Pat Hyland - Oct 23, 2007

The belief that cruising the world’s oceans and seas is a way of escaping the hustle and bustle of the cities and thus avoiding crime situations has been in the heads of travellers for a long time. Recent statistics and new evidence suggest that this attitude may change in years to come. Perhaps taking to the open water is not as safe as it seems to be. As the $30 billion industry continues to gather pace, so does the amount of suspicious goings-on on board.


In the past, the dangers and statistics linked to crime on board cruise ships were relatively unknown. However, the FBI has taken it upon itself to discover the truth behind any criminal activity on cruise liners. The surveys began in 1999 and have, naturally, continued until today. In a 5-month period shortly after the commencement of FBI activity, 207 possible crimes were reported including 72 possibly serious crimes and 41 reports of some form of sexual assault. Such reports came from a total of 200 vessels. During the same period, 4 people were reported missing and have still never been found. Some maintain, quite rightly, that as 10 million US citizens take to the water every year, criminal activity is bound to occur and it is no more dangerous than staying on land.

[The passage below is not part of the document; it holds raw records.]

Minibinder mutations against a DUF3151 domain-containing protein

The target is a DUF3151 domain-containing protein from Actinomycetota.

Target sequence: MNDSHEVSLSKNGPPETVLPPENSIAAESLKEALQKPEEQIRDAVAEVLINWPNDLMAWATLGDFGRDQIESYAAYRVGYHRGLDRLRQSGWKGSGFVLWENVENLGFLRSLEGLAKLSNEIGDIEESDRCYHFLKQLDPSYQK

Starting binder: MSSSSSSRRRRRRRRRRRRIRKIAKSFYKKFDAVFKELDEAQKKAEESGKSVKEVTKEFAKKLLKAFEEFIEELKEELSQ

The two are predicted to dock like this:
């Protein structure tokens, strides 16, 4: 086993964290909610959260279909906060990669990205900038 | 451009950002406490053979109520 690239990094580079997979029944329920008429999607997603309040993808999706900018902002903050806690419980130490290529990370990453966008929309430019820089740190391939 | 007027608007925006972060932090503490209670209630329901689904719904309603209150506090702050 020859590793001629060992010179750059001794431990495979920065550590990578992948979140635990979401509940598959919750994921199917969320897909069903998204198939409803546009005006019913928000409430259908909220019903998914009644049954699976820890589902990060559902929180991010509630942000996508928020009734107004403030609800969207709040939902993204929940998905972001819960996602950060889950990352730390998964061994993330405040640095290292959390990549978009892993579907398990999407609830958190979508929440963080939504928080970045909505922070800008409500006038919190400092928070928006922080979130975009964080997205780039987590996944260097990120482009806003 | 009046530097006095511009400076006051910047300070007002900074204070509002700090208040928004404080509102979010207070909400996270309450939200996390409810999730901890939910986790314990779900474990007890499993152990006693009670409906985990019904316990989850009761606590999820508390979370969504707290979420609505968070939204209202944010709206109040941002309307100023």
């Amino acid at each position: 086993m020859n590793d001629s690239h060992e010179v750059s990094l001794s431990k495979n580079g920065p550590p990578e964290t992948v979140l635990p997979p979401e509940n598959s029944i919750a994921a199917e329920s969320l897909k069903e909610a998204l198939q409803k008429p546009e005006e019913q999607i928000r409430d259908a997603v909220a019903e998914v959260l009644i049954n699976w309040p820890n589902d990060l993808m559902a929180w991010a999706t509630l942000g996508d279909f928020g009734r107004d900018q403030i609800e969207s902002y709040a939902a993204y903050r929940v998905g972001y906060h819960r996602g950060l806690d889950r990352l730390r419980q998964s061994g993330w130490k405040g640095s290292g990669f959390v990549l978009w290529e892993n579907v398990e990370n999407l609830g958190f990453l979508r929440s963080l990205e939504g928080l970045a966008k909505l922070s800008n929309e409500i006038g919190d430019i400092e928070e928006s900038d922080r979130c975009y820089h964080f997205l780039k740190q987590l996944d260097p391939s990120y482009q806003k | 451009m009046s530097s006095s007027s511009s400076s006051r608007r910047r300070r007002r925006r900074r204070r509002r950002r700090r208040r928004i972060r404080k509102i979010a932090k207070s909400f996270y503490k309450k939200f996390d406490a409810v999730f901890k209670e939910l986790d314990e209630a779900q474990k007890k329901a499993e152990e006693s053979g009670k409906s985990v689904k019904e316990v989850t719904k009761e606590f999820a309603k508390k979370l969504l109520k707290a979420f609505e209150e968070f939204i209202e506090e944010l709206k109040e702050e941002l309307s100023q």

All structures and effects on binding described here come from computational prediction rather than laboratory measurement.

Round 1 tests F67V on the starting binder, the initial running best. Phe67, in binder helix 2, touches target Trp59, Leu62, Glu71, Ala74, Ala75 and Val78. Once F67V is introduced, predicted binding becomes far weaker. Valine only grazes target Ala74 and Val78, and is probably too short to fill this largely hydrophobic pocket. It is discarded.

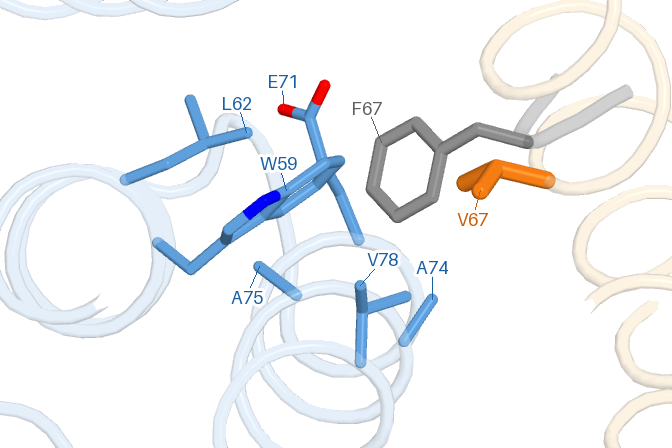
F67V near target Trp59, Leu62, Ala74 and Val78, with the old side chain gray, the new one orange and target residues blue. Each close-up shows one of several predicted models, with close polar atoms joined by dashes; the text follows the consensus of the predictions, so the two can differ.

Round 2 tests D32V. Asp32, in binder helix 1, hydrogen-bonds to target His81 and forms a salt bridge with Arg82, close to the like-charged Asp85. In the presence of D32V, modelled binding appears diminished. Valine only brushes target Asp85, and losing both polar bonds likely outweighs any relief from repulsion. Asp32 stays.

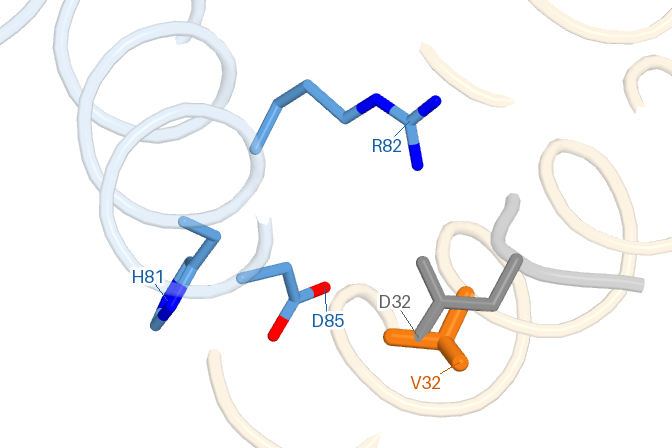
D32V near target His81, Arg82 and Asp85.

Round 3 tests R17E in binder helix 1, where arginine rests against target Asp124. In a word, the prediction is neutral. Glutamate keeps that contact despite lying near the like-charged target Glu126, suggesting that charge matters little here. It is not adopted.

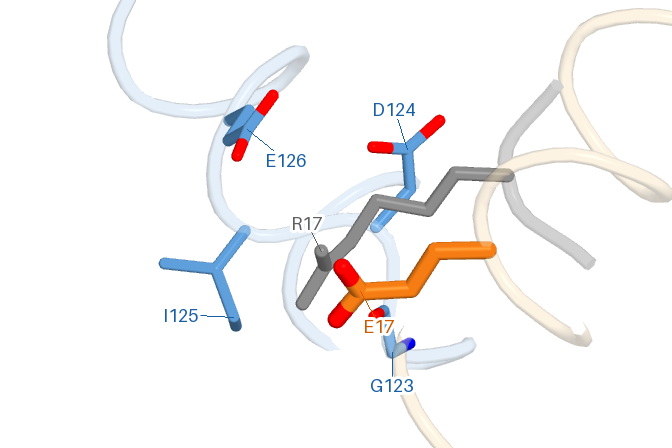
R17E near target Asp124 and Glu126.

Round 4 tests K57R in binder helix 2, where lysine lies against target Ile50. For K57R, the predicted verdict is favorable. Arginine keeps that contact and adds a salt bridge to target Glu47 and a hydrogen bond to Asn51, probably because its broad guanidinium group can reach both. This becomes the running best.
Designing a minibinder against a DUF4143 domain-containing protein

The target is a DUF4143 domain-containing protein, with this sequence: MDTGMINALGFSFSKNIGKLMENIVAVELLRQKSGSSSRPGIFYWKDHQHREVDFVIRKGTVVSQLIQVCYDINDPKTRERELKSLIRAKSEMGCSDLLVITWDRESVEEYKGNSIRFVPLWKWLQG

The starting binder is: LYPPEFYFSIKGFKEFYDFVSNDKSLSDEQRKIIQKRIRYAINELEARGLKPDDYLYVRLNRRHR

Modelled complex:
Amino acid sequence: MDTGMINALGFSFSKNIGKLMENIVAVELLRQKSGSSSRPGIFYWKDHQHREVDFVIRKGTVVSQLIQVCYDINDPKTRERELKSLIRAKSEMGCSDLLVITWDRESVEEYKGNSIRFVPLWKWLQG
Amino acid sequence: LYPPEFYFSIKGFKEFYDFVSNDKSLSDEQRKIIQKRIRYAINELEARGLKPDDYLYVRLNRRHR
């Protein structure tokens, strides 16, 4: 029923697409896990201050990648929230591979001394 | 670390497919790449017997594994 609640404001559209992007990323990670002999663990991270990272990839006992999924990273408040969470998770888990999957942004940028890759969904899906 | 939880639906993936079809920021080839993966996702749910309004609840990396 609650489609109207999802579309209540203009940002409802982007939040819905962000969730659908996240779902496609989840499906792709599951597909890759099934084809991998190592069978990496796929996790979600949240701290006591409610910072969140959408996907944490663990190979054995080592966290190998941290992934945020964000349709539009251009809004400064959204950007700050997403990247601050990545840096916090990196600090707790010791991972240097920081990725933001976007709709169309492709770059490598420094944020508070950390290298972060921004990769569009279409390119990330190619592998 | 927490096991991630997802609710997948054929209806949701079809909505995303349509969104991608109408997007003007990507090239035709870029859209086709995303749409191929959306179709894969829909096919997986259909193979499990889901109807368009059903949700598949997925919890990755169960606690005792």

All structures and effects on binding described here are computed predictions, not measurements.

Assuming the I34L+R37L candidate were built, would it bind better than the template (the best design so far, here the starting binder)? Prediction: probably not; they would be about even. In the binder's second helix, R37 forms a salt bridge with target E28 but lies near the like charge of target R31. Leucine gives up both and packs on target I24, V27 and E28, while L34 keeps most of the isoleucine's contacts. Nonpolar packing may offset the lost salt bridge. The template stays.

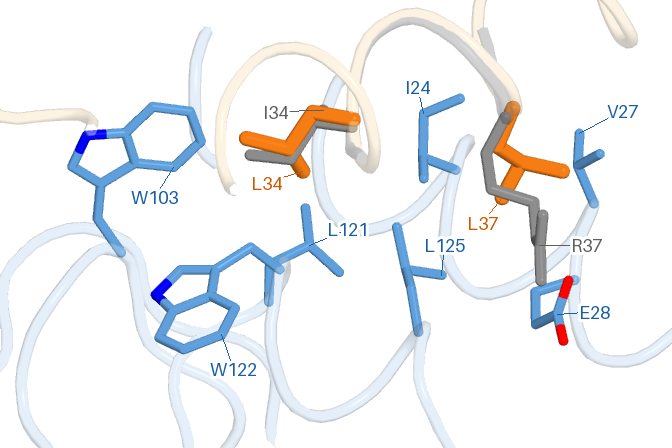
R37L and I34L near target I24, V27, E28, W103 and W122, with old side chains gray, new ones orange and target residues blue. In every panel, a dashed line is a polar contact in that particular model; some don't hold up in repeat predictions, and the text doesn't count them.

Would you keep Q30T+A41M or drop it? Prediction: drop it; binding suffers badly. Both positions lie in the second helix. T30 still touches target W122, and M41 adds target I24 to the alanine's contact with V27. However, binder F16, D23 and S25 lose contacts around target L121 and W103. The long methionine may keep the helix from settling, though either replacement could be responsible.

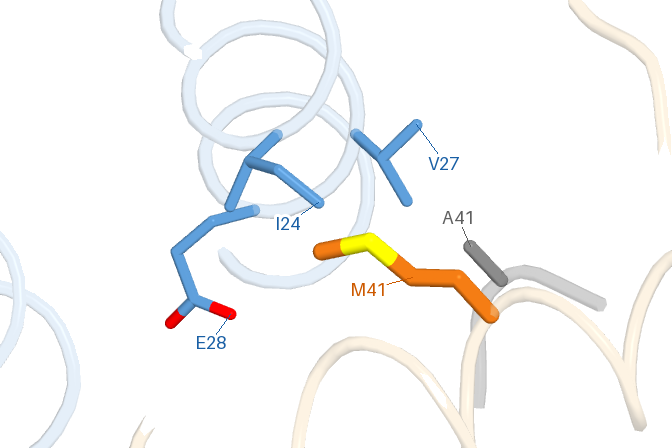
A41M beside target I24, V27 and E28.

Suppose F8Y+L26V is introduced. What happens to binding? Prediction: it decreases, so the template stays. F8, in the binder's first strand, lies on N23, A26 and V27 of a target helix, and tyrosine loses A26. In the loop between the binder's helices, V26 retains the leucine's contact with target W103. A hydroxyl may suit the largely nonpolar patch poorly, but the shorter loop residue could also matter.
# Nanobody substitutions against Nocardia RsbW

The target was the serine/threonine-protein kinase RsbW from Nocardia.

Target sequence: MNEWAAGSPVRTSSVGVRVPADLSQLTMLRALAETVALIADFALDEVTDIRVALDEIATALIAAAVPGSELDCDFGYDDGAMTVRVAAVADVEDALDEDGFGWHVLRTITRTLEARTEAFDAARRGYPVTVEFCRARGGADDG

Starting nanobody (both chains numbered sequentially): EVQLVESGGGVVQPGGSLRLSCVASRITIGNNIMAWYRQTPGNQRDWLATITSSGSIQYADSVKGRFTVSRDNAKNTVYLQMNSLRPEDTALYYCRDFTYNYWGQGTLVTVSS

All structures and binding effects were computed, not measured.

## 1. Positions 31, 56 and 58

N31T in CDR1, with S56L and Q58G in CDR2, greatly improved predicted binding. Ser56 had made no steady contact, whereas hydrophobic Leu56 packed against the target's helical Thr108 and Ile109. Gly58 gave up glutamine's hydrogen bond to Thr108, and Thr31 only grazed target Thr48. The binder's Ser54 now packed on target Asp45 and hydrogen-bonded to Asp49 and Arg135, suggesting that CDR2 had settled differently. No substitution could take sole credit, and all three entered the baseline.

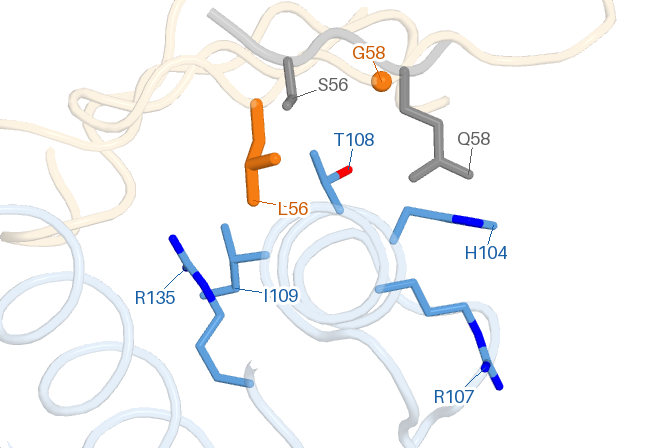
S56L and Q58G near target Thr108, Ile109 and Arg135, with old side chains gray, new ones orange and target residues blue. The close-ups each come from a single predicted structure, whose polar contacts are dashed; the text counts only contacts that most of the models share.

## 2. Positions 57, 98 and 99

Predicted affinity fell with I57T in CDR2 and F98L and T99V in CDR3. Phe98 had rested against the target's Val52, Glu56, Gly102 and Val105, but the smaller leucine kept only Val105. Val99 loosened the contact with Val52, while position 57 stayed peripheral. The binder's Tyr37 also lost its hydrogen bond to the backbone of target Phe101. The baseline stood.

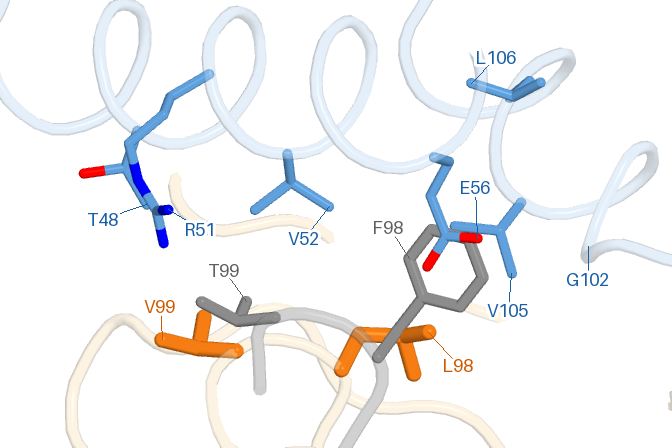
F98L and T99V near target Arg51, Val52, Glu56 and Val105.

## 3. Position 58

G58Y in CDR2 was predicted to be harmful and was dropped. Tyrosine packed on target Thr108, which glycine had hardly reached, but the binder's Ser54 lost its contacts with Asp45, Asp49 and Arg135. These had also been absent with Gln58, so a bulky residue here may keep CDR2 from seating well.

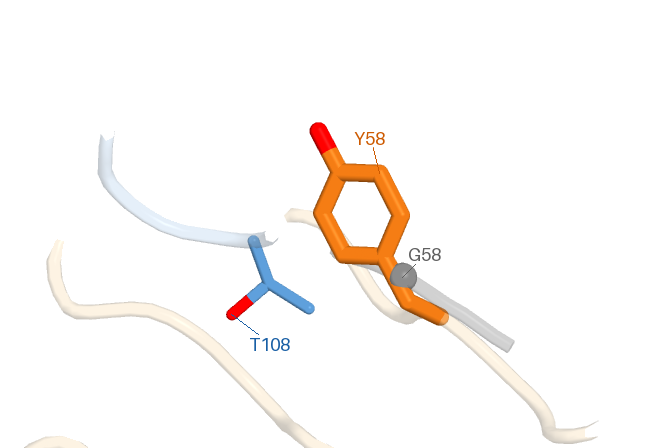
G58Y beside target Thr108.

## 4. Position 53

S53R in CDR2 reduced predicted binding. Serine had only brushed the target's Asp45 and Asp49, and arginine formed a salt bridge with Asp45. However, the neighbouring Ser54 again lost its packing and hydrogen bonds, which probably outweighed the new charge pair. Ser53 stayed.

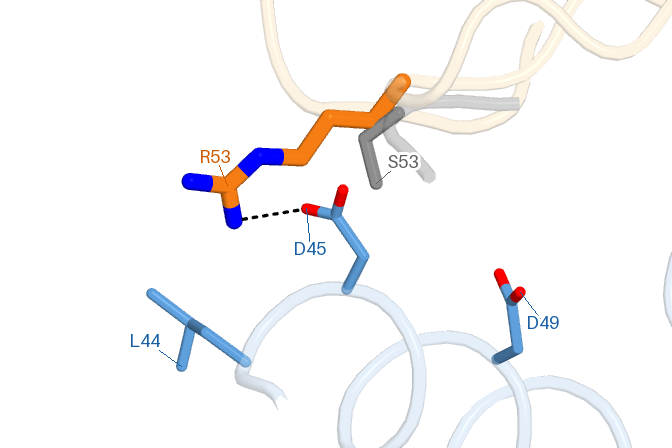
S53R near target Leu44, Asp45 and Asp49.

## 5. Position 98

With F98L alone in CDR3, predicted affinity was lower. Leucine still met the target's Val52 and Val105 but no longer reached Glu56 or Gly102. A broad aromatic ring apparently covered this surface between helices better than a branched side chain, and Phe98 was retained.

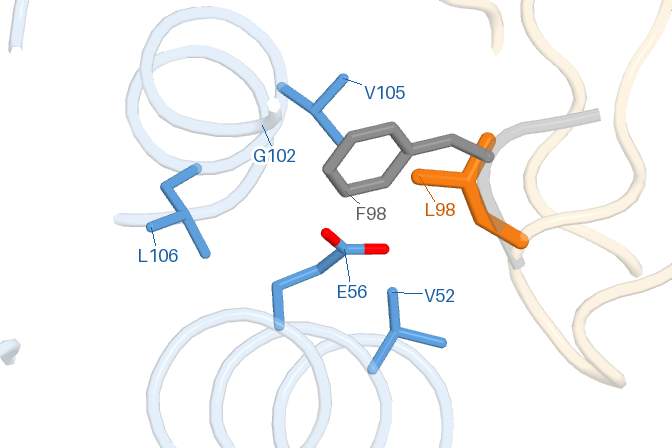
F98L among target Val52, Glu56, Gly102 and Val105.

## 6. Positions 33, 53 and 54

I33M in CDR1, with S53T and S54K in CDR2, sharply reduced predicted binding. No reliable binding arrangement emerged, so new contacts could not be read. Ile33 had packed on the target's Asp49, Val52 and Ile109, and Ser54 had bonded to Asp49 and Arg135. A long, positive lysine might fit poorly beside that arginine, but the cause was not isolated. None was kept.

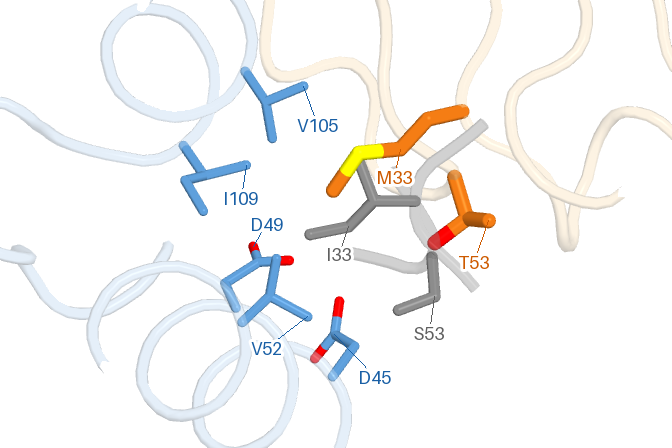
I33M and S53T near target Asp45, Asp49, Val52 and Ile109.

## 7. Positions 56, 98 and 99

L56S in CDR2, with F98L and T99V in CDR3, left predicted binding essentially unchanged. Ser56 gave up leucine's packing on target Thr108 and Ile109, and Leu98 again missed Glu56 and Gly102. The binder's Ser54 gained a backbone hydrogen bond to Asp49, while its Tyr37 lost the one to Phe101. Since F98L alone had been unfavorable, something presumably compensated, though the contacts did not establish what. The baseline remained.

Nevertheless, the counter argument is also valid. Of all the above-mentioned crimes, only 16% of them have ever seen an arrest or any kind of serious police involvement. The chances of an assailant being tried convicted or even arrested have been described in some quarters as next to nothing. Although the situation has changed in recent years the authorities still tend to consider crime less serious if it takes place away from land. Critics have pointed this out as the main problem and have urged persons responsible on the ships to install more surveillance cameras and exercise more caution. All of this does not mean that one is unable to enjoy a cruise holiday in safety, yet just that one should be aware that crime is sometimes taken away from the shore and sometimes tolerated to a greater extent.